Pourtant, ce ne sont pas les pressions qui manquent du côté italien. Les parlementaires proches des mouvances catholiques, les associations pro-vie et le Vatican montent ponctuellement au créneau pour réclamer une révision de la loi 194 adoptée par référendum en 1978.
Jusqu’à présent, ni le gouvernement ni le parlement n’ont osé s’aventurer sur un chemin aussi tortueux. Mais dans la pratique, la loi n’est quasiment plus appliquée comme le dénoncent ponctuellement les associations pro-avortement.
À la mi-mars par exemple, le cas d’une jeune femme ayant dû avorter seule dans les toilettes d’un hôpital romain a défrayé la chronique de l’autre coté des Alpes.

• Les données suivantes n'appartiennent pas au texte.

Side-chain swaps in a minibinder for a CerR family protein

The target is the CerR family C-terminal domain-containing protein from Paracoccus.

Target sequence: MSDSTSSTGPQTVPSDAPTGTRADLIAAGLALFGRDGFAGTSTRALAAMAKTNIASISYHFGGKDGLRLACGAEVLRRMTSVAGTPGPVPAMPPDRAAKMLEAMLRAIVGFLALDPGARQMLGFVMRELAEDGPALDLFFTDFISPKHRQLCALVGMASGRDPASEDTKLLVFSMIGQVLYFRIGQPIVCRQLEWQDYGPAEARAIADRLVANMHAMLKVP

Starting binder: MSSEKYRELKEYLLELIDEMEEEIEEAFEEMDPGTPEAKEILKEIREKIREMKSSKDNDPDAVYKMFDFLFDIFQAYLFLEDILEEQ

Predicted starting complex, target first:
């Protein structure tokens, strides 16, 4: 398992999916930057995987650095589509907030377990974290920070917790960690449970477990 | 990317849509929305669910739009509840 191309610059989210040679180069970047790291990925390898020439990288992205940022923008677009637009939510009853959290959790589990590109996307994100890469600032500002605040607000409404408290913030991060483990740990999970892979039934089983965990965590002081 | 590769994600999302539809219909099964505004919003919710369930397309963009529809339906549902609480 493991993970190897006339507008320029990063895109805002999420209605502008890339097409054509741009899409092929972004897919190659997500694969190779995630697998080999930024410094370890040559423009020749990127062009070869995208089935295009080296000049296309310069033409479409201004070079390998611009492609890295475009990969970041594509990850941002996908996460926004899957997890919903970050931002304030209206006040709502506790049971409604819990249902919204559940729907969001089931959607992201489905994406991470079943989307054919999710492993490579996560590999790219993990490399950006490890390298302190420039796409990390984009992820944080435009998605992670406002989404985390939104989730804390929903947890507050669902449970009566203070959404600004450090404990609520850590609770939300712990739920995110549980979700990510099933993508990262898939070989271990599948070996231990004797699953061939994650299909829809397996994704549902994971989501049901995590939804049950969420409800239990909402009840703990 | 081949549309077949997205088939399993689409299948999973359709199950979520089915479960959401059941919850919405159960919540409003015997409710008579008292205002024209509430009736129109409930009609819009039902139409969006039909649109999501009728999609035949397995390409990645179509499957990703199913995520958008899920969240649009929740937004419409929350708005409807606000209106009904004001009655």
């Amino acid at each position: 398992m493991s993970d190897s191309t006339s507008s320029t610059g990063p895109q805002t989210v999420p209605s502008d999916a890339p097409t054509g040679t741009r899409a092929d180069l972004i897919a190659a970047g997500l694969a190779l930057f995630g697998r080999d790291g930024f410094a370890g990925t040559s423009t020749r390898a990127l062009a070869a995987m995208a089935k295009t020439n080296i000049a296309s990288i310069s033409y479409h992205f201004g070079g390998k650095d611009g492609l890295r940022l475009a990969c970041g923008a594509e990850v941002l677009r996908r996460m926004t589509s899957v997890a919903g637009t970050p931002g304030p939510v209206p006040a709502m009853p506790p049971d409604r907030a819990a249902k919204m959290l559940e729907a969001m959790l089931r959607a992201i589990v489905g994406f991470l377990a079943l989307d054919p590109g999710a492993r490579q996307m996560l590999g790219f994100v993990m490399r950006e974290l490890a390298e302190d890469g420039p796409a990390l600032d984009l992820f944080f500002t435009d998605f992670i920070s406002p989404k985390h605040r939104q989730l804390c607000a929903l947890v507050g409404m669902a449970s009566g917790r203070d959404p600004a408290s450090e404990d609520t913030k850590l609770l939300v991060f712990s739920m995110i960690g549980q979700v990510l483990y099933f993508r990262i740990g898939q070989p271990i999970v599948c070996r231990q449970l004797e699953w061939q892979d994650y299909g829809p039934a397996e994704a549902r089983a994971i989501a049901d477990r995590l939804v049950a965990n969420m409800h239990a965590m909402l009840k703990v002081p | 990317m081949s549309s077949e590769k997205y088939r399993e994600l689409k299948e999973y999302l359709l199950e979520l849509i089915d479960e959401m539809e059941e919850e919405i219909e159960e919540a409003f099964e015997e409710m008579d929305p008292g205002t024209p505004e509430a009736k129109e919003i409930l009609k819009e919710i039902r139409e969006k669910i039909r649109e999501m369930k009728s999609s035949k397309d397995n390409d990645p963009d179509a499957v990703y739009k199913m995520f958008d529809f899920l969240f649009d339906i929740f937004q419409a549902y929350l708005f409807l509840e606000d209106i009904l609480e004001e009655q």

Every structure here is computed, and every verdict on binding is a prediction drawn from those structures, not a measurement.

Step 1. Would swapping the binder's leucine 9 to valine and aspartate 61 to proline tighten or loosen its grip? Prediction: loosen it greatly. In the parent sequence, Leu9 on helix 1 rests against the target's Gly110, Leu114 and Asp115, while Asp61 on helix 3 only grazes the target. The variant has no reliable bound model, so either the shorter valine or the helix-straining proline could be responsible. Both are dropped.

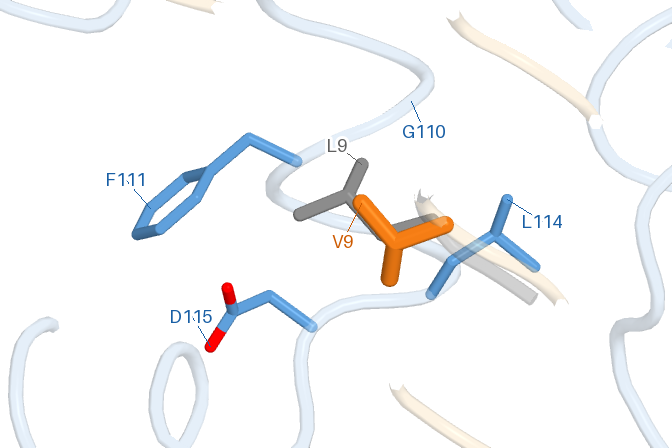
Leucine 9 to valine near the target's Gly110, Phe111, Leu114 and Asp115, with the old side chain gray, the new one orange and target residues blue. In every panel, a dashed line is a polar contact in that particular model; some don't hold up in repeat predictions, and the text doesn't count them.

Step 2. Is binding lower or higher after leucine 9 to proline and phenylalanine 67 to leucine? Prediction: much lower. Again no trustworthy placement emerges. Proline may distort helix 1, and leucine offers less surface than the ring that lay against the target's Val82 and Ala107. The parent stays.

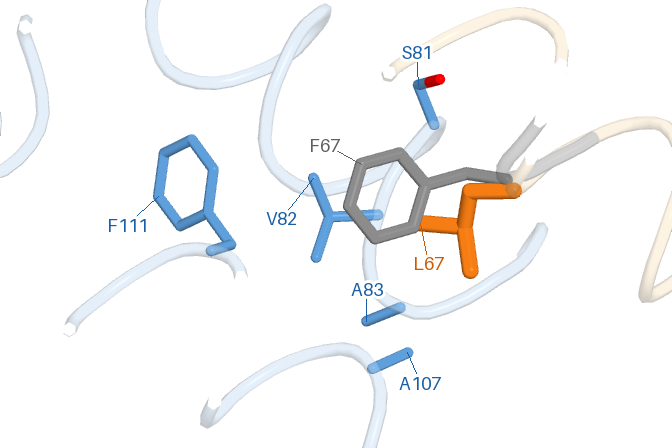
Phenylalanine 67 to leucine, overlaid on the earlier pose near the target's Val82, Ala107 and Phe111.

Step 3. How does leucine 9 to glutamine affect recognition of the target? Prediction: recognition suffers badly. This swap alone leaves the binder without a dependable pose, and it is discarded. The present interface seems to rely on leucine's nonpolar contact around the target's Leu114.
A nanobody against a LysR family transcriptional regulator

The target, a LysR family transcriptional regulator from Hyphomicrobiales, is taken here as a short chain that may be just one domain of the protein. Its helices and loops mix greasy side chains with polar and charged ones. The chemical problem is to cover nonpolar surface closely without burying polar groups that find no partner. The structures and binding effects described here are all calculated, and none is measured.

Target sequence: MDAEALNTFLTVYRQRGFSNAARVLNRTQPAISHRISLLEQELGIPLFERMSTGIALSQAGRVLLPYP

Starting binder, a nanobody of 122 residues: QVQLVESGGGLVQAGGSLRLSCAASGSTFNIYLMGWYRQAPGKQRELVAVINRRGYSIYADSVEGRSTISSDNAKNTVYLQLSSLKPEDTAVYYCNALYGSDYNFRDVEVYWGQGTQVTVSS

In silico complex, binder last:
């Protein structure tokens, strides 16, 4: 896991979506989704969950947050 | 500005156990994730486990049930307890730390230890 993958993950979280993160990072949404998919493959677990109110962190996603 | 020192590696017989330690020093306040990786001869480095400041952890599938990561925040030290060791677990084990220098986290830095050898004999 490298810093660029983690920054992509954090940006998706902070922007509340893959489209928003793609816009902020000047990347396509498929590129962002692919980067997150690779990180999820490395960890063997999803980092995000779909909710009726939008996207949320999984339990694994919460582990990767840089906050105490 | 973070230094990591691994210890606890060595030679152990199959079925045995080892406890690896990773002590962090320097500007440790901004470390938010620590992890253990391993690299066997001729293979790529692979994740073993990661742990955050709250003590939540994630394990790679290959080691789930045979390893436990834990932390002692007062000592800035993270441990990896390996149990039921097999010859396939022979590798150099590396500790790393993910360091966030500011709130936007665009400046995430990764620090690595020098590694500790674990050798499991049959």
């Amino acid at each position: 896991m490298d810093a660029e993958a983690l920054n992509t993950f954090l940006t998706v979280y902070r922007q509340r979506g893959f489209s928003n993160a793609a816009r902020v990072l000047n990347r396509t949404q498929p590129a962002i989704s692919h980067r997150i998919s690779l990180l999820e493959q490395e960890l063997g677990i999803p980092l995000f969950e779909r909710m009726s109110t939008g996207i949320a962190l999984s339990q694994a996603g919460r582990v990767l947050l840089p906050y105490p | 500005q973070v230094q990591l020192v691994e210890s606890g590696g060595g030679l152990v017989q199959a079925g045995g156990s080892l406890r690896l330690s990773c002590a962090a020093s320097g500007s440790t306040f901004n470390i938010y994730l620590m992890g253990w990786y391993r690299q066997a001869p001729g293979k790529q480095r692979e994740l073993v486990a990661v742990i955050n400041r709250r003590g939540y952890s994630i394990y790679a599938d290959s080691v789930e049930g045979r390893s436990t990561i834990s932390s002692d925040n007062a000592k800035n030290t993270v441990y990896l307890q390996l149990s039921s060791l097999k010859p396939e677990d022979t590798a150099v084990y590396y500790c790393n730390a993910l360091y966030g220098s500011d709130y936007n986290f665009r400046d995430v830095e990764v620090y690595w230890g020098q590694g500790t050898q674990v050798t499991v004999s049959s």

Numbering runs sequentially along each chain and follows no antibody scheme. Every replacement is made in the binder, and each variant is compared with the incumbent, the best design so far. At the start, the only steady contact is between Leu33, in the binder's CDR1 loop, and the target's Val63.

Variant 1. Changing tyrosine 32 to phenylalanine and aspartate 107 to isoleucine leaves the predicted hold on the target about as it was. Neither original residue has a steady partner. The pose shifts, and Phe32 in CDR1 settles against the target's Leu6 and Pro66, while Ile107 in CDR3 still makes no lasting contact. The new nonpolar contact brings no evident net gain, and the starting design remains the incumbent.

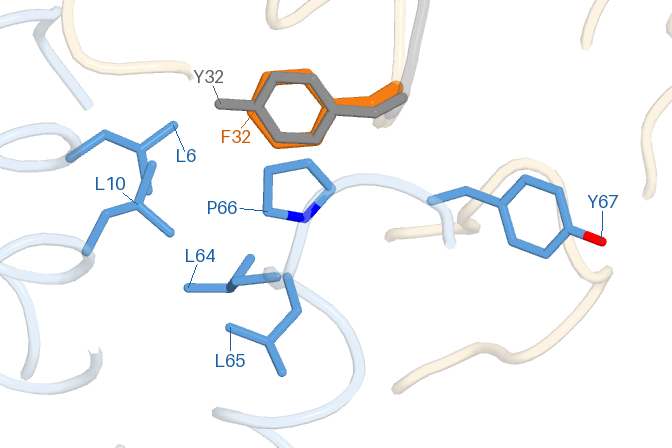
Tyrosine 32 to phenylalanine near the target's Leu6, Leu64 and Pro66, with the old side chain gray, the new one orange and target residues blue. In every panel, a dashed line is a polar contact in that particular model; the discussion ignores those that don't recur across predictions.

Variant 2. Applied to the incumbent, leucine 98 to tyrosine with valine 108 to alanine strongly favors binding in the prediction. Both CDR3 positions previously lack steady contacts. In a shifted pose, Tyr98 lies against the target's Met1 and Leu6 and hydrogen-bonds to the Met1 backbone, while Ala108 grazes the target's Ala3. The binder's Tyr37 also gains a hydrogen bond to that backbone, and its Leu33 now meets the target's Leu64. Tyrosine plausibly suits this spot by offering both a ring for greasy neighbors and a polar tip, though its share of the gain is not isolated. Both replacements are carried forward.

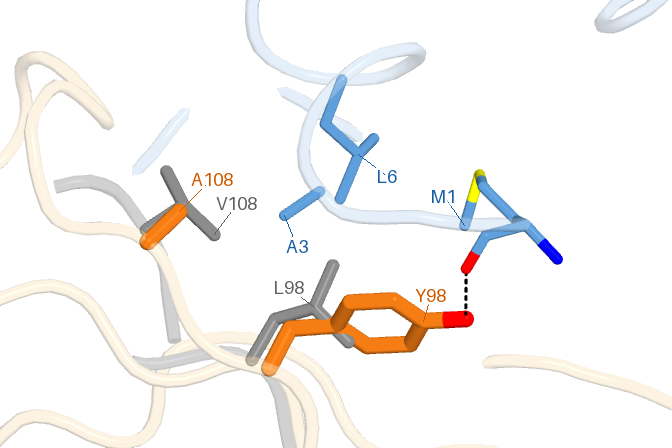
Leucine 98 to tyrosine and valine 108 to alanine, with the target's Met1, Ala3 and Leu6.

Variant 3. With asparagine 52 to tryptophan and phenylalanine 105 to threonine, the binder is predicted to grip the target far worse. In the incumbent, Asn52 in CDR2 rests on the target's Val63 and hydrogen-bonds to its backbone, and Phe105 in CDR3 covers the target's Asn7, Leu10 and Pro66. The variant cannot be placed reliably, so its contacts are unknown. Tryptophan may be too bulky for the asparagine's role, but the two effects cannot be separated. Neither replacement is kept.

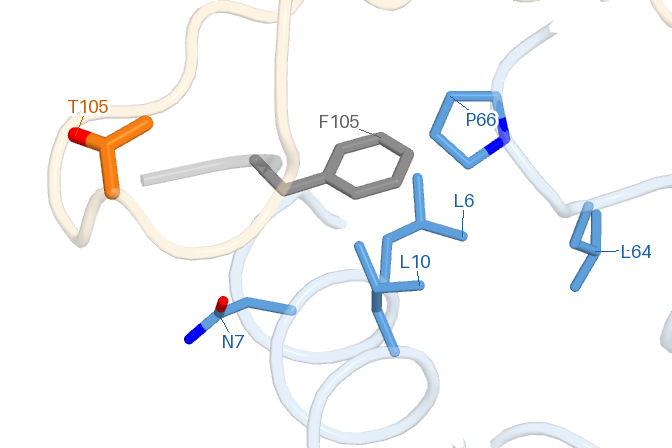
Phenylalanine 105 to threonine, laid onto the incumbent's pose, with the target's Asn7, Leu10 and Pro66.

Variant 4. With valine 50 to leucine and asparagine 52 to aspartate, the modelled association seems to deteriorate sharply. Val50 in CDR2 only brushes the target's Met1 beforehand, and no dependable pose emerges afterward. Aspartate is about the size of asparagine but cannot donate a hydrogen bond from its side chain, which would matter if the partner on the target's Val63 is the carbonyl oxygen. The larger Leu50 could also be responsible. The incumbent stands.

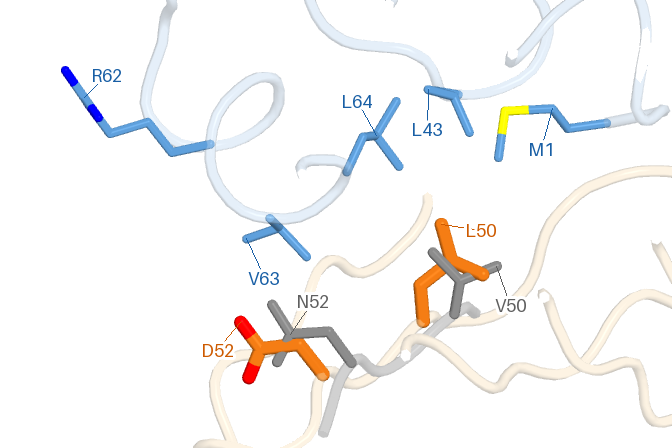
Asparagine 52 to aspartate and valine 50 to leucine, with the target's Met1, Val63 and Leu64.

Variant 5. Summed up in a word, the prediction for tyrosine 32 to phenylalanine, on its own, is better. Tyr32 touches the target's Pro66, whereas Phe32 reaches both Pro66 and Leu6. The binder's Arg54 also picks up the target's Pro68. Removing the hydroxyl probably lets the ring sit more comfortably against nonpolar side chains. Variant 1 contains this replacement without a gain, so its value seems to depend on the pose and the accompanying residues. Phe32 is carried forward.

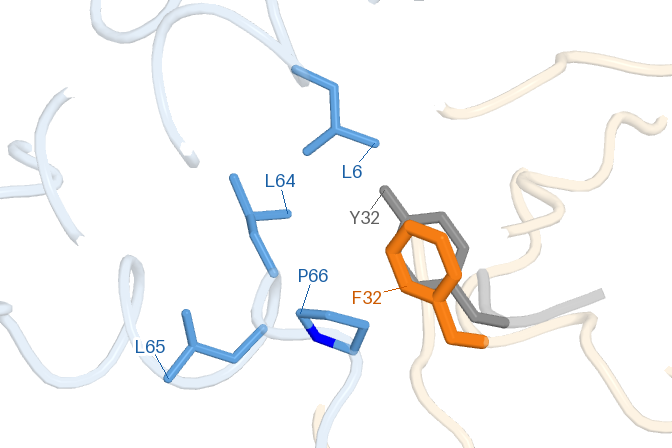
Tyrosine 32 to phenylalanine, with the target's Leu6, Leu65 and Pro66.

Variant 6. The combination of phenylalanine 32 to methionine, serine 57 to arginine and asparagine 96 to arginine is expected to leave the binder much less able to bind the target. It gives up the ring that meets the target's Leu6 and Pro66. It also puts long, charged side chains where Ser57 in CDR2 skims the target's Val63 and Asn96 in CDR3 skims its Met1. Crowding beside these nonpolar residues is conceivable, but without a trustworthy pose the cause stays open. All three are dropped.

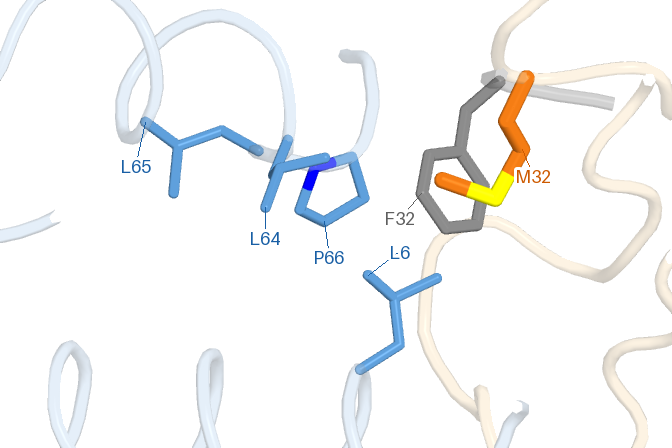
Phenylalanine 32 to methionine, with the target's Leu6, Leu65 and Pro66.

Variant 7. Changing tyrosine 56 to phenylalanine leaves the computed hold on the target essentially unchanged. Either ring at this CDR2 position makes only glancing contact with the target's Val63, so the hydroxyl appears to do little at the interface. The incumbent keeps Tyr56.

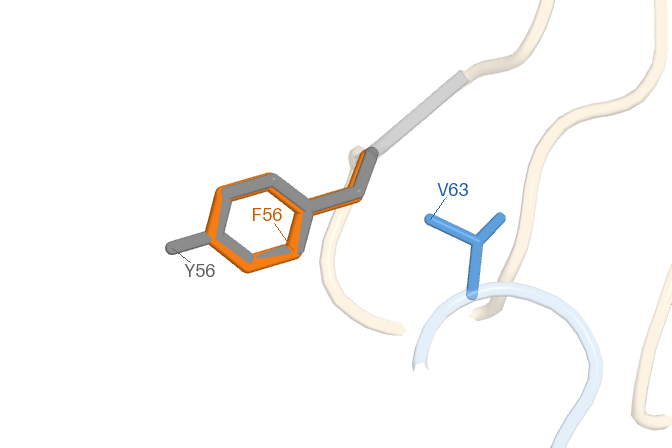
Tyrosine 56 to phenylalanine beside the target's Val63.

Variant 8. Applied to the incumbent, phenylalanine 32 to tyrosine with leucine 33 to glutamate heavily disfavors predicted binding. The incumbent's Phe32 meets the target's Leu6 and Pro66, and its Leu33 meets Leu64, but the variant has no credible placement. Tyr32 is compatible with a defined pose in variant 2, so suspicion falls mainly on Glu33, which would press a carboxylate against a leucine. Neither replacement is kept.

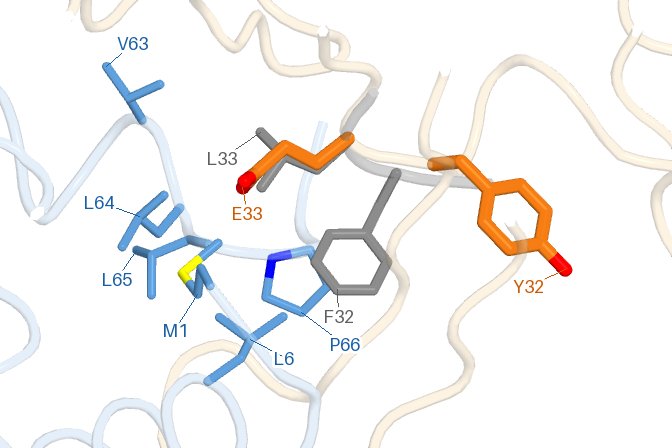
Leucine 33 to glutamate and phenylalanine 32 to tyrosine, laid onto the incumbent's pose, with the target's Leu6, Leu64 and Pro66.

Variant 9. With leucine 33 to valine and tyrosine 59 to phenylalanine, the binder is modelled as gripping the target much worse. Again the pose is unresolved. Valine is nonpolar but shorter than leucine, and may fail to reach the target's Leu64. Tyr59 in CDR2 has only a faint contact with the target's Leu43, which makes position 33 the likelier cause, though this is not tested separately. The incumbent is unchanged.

Après lui avoir administré un traitement pour déclencher les contractions, les médecins objecteurs de conscience de service ce jour-là, ont refusé de l’assister.
Près de 80 % des gynécologues refusent
Selon un rapport publié au printemps dernier par l’Institut italien de statistiques (ISTAT), au niveau national 80 % des gynécologues et 50 % des anesthésistes et infirmiers refusent de pratiquer les IVG. Dans certaines régions comme le Latium, l’ISTAT a enregistré 90 % de spécialistes objecteurs de conscience. Dans le sud, le scénario est identique voire pire.
À Bari, chef lieu des Pouilles, les deux gynécologues qui acceptaient encore de pratiquer des IVG ont jeté l’éponge au printemps dernier après avoir été pendant plusieurs mois, la cible privilégiée des associations pro-vie et de leurs collègues qui les accusaient d’assassinat. À Naples, un seul service hospitalier est encore ouvert et en Sicile, le taux d’abstention des spécialistes frôle la barre des 80,6 %. Dans ce mauvais film, les femmes privées du droit de disposer de leur corps et de leur volonté comme le soulignent les associations pro-Ivg, ont le choix entre deux solutions : les pratiques clandestines ou l’étranger.
À l’automne dernier, les démocrates et les députés du Mouvement « 5 stelle » crée en 2009 par le comique Beppe Grillo avaient demandé au parlement d’adopter un dispositif d’urgence introduisant l’obligation pour les hôpitaux publics, de garantir le droit à l’IVG. Dans un document, ces députés réclamaient des recrutements pour garantir la présence de médecins non objecteurs de conscience 24 heures sur 24.
En parallèle, les députés invoquaient l’ouverture de plannings familiaux. Mais ces requêtes sont restées lettre morte en raison du changement de gouvernement et des pressions des lobbies pro-vie. Avec le carton rouge infligé par Bruxelles qui s’ajoute à trois autres amendes, l’exécutif pourrait finalement prendre le dossier en main.